In the waning moments of daylight, police descended Friday on a shrouded boat in a Watertown backyard to capture the suspected terrorist who had eluded their enormous dragnet for a tumultuous day, ending a dark week in Boston that began with the bombing of the world’s most prestigious road race.
The arrest of 19-year-old Dzhokhar Tsarnaev of Cambridge ended an unprecedented daylong siege of Greater Boston, after a frantic night of violence that left one MIT police officer dead, an MBTA Transit Police officer wounded, and an embattled public — rattled again by the touch of terrorism — huddled inside homes.
Tsarnaev’s elder brother and alleged accomplice — 26-year-old Tamerlan Tsarnaev, the second suspect in Monday’s Boston Marathon attack — was pronounced dead early Friday morning at Beth Israel Deaconess Medical Center, after suffering shrapnel and bullet wounds in a gunfight with police.
“It’s a proud day to be a Boston police officer,” Police Commissioner Edward F. Davis told his force over the radio moments after the arrest. “Thank you all.”
President Obama, addressing the nation from the White House, applauded Boston for not allowing the terrorists to prevail.
“They failed because the people of Boston refused to be intimidated,” the president said.

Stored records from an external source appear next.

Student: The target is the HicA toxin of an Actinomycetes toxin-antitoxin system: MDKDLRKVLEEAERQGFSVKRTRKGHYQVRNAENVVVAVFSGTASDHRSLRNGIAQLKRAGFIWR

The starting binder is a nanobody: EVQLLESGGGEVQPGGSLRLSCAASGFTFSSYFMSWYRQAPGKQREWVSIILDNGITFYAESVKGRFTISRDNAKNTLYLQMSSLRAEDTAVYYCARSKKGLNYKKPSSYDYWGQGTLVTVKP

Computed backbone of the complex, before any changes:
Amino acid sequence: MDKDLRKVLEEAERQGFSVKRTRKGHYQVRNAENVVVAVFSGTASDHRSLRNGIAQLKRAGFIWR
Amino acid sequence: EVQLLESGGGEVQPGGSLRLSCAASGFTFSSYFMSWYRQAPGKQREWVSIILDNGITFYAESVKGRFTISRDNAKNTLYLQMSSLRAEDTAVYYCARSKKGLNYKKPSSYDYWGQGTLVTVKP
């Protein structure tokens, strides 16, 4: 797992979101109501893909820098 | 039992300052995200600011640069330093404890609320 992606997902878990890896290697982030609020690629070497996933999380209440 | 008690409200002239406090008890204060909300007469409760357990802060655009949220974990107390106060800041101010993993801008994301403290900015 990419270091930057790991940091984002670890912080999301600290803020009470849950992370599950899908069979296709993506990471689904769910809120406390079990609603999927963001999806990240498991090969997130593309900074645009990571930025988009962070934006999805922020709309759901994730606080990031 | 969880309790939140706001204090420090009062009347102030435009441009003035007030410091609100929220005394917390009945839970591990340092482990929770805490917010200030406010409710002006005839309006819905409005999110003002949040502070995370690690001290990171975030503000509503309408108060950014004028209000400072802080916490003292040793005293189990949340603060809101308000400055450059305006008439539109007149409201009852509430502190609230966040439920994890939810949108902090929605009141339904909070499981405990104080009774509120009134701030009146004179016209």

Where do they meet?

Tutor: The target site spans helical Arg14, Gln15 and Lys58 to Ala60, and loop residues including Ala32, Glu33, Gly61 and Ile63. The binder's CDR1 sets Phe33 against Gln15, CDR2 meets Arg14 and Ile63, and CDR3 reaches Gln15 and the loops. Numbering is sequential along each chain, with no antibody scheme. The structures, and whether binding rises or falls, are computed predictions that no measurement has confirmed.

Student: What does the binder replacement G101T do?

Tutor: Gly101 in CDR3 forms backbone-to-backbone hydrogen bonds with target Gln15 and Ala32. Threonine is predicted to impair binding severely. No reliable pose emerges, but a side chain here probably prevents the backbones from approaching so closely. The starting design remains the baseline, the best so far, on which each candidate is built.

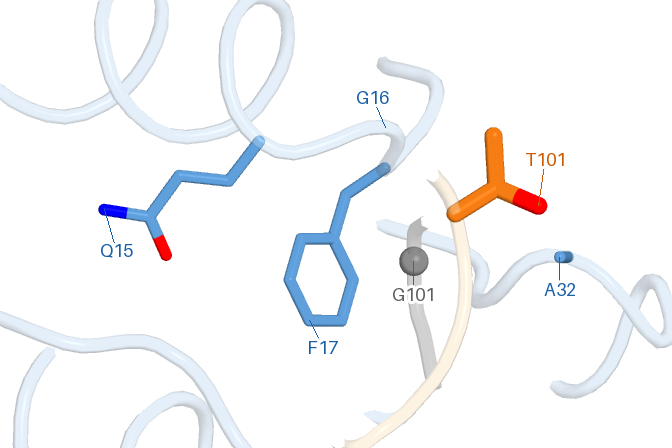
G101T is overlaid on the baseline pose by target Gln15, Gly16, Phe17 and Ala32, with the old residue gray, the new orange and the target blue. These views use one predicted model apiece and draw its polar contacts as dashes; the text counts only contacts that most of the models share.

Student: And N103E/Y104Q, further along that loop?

Friday will be remembered as the day the city stood still, after Governor Deval Patrick asked the people of Boston and the nearby communities of Watertown, Waltham, Newton, Belmont, and Cambridge to “shelter in place” — stay inside, lock the door, and don’t open it for anyone except police in uniform — while the younger Tsarnaev was on the loose.
A city of some 625,000, in a metropolis of 2 million, screeched to a halt. Heavily armed officers patrolled eerily empty streets that looked like the set of an apocalyptic movie. The MBTA halted its trains, buses, and subways. Taxi service was temporarily frozen. Amtrak stopped service between Boston and Providence. Officials asked businesses across the region not to open. The Red Sox and Bruins games were postponed. And the campus of the University of Massachusetts Dartmouth, where Dzhokhar Tsarnaev is a student, was evacuated and closed.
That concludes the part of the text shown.